Monday, October 19, 2009

Standard of Cleanliness in a Personal Anecdote


Projectile vomiting is not a sport.

But if it were, my infant daughter would be among the elite.

Chloe suffers from chronic stomach pain because of a repairable condition she had called gastroschisis. She was born with her intestines outside her body, resulting in her noteworthy ability to propel stomach content at great distances. It is extraordinary to behold.

This is why my wife, Kyoung, and I call Chloe a two-person baby. Feeding her can be a complicated event for us, and a painful affair for her. So, when I’m home, I try to be as helpful as I can when it comes to her feedings. Recently after breastfeeding Chloe, Kyoung handed her to me for burping. It was during this time the following scene unfolded.

After 20 minutes of back-patting, (and without warning,) Chloe’s mouth erupted with jiggling curds of sour milk. She apparently wanted to share her meal. It soiled my arms and legs, as well as the folds of her neck, her chest, her shirt and blanket. Kyoung was almost hit from across the room.

This time the volume of milk was impressive. I estimated she tapped as far back as nine feet into her small intestine. The mess would take a while to clean up, so I quickly wiped her down and gave her back to Kyoung to feed again. I worked on the carpet. Cleaning Chloe herself had to wait until she was full, because a hungry baby is difficult to deal with. I planned to change her shirt and blanket and wipe her down with a warm rag, (she just had a bath).

So, she ate again and Kyoung gave her back to me for re-burping. After a few minutes she produced a dry (thankless) burp and I began the laborious process of changing her shirt and diaper. I say “laborious” because she has a low tolerance for being touched in any way unrelated to affection, (an unfortunate result of five weeks of pokes, prods, surgeries and shots). So, changing her clothes makes her cry, and this time was no exception. But the true lamenting didn't occur until I began wiping her face, neck and chest with a warm, wet cloth. (I had to; she smelled like sour milk and stomach bile.)

Despite her protesting with what I call her propeller arms and piston legs, I finally got a clean shirt back on and wrapped her in a fresh blanket to warm her up. At this point I was not in her favor. No sooner did I get her calmed down did she make a calculated statement about how she felt about me. She looked right at me with a sort of infant defiance, and calmly vomited again, in a controlled and measured manner. It was as if she was saying, "Take this dad. This is for rubbing me with that awful wet rag."

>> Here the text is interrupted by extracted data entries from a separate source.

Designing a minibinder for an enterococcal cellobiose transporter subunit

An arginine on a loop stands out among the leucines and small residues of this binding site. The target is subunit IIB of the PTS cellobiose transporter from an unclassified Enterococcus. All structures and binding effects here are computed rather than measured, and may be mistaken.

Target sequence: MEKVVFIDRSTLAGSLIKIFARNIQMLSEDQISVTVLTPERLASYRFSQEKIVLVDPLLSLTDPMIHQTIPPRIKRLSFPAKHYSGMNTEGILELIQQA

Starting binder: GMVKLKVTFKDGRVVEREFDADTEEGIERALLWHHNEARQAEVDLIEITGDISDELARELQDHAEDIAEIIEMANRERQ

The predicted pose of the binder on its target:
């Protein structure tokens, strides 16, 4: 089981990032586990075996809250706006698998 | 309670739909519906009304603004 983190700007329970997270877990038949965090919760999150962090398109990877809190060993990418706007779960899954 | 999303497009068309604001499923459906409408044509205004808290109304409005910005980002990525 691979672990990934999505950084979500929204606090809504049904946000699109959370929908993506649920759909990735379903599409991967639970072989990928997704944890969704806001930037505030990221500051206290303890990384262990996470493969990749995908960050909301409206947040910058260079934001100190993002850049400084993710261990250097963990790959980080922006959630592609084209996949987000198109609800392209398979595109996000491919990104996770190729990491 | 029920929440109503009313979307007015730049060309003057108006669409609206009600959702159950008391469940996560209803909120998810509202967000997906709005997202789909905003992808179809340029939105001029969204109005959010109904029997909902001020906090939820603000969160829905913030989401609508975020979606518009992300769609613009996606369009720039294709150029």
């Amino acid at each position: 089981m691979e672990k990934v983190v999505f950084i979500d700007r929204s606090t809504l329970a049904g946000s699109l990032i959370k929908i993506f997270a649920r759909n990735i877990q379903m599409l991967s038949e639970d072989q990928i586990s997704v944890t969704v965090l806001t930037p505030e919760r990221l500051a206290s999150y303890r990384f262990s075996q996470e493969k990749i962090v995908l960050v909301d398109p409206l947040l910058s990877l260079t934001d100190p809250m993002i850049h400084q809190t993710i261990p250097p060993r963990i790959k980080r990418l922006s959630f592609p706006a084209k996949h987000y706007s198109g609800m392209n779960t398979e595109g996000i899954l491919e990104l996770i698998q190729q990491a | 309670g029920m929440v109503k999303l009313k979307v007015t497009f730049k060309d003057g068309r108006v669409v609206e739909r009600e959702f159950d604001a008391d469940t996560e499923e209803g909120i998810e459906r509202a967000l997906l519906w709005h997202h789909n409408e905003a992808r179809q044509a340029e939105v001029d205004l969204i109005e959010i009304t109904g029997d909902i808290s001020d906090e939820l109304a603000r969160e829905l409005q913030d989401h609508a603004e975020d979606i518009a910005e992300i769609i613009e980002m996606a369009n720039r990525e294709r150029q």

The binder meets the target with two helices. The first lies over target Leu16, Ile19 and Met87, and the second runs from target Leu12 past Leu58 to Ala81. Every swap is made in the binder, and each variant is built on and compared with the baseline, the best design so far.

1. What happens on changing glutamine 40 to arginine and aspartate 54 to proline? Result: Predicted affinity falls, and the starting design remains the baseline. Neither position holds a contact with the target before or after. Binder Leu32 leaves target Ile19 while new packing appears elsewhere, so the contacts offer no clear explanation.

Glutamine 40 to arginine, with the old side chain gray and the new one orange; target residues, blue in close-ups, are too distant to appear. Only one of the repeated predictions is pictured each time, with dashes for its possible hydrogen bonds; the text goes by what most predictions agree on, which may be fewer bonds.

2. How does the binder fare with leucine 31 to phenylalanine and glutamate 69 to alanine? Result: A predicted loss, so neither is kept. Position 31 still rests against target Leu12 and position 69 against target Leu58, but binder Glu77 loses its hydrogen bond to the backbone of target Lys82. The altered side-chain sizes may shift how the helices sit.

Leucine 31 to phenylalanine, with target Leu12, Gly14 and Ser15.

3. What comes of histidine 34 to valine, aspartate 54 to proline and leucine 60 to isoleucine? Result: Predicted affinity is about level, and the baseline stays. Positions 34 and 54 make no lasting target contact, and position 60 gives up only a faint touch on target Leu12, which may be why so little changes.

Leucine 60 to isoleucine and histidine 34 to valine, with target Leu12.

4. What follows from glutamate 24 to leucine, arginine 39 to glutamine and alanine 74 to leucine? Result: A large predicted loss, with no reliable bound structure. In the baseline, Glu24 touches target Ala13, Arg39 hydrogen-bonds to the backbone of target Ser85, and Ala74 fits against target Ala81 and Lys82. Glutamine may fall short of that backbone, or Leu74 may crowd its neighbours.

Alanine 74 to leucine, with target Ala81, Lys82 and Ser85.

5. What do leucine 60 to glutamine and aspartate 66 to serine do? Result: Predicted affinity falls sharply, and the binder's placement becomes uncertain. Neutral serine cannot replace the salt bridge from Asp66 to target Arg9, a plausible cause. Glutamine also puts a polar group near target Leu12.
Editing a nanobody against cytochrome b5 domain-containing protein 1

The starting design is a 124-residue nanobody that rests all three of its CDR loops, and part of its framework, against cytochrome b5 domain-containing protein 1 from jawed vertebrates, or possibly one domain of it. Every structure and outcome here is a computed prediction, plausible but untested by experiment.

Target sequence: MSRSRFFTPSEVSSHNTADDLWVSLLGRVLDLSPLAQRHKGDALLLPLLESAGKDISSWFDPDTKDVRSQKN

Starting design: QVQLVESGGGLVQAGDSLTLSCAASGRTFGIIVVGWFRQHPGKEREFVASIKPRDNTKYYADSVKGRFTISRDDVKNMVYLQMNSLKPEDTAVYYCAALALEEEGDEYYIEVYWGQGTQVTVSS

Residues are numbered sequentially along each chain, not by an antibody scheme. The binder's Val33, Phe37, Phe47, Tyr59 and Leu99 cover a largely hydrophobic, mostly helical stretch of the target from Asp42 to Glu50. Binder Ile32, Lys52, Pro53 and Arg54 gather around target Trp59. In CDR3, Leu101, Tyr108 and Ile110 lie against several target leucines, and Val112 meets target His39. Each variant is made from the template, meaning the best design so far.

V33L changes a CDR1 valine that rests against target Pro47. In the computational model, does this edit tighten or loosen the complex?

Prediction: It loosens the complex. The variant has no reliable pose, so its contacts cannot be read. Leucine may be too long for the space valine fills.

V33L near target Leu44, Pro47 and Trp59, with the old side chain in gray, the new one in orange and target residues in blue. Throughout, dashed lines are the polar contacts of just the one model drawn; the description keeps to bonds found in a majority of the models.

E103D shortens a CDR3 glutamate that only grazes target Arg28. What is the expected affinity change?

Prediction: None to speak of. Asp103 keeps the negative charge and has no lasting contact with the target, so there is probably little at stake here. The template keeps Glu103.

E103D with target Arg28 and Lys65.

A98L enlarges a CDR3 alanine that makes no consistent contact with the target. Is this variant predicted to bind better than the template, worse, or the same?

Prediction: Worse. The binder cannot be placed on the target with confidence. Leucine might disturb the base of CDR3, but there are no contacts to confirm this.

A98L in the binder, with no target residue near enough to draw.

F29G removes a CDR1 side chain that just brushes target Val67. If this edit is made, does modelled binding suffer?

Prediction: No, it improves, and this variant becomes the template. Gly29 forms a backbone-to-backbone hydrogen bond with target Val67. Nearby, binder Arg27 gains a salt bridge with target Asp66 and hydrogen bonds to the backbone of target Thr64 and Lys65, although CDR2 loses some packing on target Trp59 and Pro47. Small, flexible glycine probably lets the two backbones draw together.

So I had to go through the whole ordeal of changing and cleaning her again. She protested and gasped, and lathered herself up in a furious little mood. That is the thanks I get for maintaining a standard of cleanliness.

She's going to hear all about this when she is older.

2 comments:

Juana said...

What a great blog post! I love hearing all about Chloe! She's such a doll! My dad loves telling me about the times that I "threw-up and relieved myself" on him....while we were in a restaurant :) I know that you guys are enjoying Chloe every moment, even if that is a messy moment :)

Russ said...

Thanks Juana - yes - Chloe is teaching us more than a few things. Being a parent opens up new perspectives.